1.结构第一。李渔说:“填词首重音律,而予独先结构”。他认为,戏曲不同于诗词古文,它是专为登场搬演故事的,所以,就要特别讲究结构。如同建房,“基址初平,间架未立,先筹何处建厅,何方开户,栋需何木,梁用何材,必俟成局了然,始可挥斤运斧。”论剧重结构,乃李渔首创。由于我国戏剧为戏曲形式,所以,人们从来都首先看重音律。虽然李渔之前也有人注意到结构,但从未如此强调。
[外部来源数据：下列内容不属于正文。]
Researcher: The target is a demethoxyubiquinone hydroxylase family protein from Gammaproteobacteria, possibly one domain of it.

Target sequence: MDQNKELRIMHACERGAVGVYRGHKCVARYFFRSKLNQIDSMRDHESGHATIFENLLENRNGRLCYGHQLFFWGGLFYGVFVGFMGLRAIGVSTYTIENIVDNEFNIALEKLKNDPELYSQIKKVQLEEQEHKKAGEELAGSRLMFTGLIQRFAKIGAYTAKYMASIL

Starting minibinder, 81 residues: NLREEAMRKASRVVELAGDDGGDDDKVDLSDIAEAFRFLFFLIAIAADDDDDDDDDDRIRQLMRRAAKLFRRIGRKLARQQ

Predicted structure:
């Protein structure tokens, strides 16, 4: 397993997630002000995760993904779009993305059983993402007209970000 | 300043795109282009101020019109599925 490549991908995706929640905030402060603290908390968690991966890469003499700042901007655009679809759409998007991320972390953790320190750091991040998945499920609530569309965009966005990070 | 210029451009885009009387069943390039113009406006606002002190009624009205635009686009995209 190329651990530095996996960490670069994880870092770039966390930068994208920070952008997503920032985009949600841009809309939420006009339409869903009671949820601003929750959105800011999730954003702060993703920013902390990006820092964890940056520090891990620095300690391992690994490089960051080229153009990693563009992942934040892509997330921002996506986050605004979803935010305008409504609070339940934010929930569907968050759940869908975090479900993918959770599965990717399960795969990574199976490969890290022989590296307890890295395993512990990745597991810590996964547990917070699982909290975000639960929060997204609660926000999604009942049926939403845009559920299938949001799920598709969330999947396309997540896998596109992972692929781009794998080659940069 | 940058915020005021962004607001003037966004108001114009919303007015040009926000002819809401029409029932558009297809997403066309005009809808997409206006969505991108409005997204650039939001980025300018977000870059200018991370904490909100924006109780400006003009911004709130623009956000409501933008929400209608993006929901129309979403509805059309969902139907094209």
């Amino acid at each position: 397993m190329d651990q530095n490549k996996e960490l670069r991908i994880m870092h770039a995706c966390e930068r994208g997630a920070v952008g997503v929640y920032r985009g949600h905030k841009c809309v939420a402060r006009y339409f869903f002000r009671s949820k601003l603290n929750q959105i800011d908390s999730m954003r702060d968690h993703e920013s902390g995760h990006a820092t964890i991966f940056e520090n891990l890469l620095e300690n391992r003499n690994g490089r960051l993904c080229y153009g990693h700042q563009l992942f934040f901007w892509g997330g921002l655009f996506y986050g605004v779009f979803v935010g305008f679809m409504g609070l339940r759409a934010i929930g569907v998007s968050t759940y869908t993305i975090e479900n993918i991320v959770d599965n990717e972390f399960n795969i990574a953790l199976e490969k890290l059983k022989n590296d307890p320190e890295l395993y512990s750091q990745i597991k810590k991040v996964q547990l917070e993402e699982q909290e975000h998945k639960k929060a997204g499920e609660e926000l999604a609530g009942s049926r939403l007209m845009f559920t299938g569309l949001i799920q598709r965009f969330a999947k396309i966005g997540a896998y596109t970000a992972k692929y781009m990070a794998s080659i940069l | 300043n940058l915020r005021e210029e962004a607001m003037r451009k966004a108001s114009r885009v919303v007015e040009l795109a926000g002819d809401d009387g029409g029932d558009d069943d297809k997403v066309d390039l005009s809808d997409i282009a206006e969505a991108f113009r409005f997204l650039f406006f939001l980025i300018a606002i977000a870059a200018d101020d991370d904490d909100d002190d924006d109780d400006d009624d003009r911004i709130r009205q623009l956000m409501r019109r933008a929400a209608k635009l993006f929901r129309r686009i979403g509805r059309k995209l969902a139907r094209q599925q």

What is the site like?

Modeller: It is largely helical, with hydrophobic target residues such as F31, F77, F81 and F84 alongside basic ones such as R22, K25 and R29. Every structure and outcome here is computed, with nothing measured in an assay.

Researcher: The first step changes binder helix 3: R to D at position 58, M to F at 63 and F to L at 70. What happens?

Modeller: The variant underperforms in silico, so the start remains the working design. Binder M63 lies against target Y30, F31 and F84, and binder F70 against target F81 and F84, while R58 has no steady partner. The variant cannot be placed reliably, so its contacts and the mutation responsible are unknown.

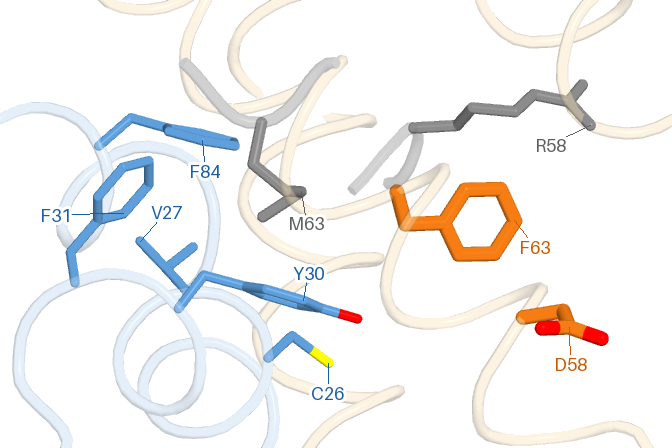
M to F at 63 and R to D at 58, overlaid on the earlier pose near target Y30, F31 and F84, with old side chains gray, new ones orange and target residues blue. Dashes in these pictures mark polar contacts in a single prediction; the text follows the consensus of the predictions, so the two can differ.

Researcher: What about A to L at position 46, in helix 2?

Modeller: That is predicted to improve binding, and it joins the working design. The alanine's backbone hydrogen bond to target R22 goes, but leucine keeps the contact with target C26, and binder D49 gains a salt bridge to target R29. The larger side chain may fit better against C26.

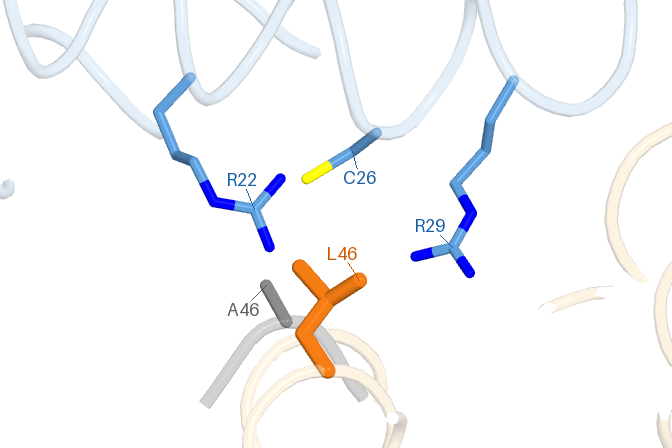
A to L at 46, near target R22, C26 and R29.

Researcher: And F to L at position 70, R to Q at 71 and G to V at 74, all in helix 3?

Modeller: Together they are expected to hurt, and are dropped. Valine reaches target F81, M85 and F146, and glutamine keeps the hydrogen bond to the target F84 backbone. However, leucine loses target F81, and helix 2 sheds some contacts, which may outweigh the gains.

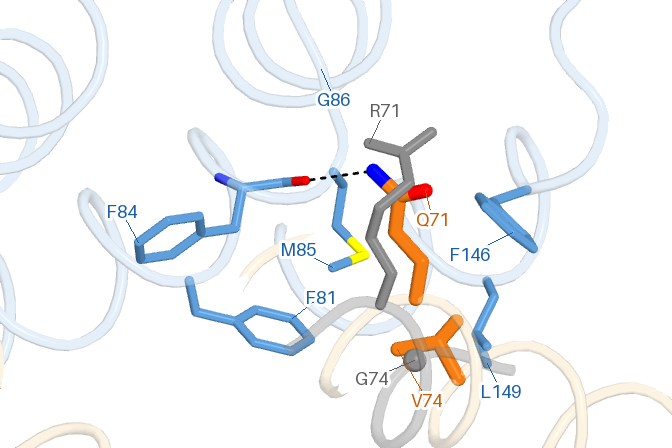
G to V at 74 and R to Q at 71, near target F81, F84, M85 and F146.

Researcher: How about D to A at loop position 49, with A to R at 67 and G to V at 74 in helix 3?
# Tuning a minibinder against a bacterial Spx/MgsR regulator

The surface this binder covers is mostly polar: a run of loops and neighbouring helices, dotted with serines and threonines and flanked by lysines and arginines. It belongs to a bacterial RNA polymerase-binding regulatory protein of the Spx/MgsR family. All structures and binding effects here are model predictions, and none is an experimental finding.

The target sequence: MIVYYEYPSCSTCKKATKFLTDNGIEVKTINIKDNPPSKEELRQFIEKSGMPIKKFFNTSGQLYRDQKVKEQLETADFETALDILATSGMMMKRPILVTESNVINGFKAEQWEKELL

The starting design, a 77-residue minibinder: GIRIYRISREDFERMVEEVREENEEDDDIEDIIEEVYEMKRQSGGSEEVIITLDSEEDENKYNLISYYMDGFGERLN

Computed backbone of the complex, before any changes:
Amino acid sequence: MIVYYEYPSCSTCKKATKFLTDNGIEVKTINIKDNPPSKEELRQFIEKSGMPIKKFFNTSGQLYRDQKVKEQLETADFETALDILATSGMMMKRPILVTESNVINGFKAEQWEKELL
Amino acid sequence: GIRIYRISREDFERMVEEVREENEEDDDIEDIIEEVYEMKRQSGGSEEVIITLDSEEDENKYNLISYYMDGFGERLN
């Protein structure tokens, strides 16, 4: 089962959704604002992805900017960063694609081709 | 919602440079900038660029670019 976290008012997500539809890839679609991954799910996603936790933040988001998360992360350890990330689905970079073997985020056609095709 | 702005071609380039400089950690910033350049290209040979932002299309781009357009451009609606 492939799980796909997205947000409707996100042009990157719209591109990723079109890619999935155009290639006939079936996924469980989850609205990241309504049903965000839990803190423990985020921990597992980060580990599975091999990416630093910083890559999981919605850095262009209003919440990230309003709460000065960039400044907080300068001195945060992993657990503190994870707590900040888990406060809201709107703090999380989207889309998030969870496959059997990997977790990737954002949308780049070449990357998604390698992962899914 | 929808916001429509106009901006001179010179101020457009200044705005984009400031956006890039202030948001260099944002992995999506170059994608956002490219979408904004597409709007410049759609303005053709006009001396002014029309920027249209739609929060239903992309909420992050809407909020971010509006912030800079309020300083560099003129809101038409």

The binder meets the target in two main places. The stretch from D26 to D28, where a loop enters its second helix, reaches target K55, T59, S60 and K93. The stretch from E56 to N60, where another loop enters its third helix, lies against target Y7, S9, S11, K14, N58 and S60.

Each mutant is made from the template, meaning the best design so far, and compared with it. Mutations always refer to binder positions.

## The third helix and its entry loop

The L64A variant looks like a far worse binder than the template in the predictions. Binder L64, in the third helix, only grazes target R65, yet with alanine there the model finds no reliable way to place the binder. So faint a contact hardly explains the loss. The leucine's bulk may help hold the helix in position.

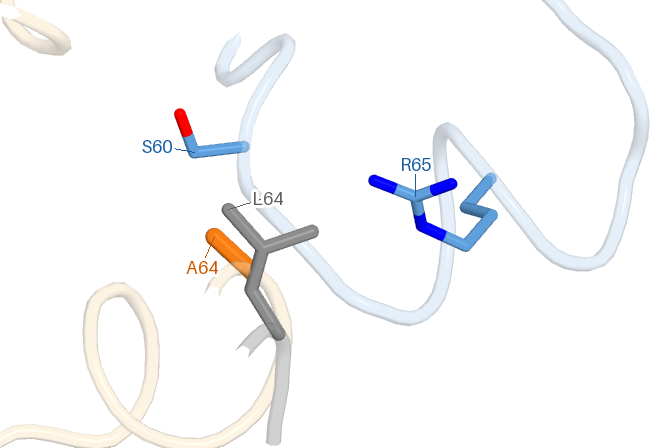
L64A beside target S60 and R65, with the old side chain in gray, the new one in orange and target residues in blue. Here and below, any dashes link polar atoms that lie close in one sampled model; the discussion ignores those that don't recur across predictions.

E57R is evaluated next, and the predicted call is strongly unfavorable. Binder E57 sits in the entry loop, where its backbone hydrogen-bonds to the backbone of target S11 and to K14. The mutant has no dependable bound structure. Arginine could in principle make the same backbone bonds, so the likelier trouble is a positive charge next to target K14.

在怎样组织结构上,李渔认为,应“戒讽刺”“立主脑”、“减头绪”、“脱窠臼”、“密针线”、“审虚实”。等。其中“立主脑”、“减头绪”,是说要突出主要矛盾,删除与情节无关或关系不大的繁芜枝节及“旁见侧出之情”。此说颇有针对性,对明代以来一些传奇越写越长,枝蔓杂芜现象很有纠正作用。“审虚实”讲艺术虚构问题;“戒讽刺”说不用戏剧作人身攻击;“脱窠臼”指情节及其安排上新颖不落俗套;“密针线”指情节结构上要前后照应,不出破绽等等,都是与结构结合起来阐述的。有不少精彩之论。2.戏剧语言“贵浅显”“重机趣”、“戒浮泛”“忌填塞”。“贵浅显”、
“戒浮泛”是说戏剧语言应通俗和个性化;“重机趣”意为戏剧语言之间要有内部联系,要有人情味,趣味性,全剧要构成一个和谐的整体;忌填塞,要少用事用典。李渔认为;“传奇不比文章,文章做与读书人看,故不怪其深;戏文做与读书人与不读书人同看,又与不读书之妇人小儿同看,故贵浅不贵深”,所以,戏剧语言应“话则本之街谈巷议,事则取其直说明言”。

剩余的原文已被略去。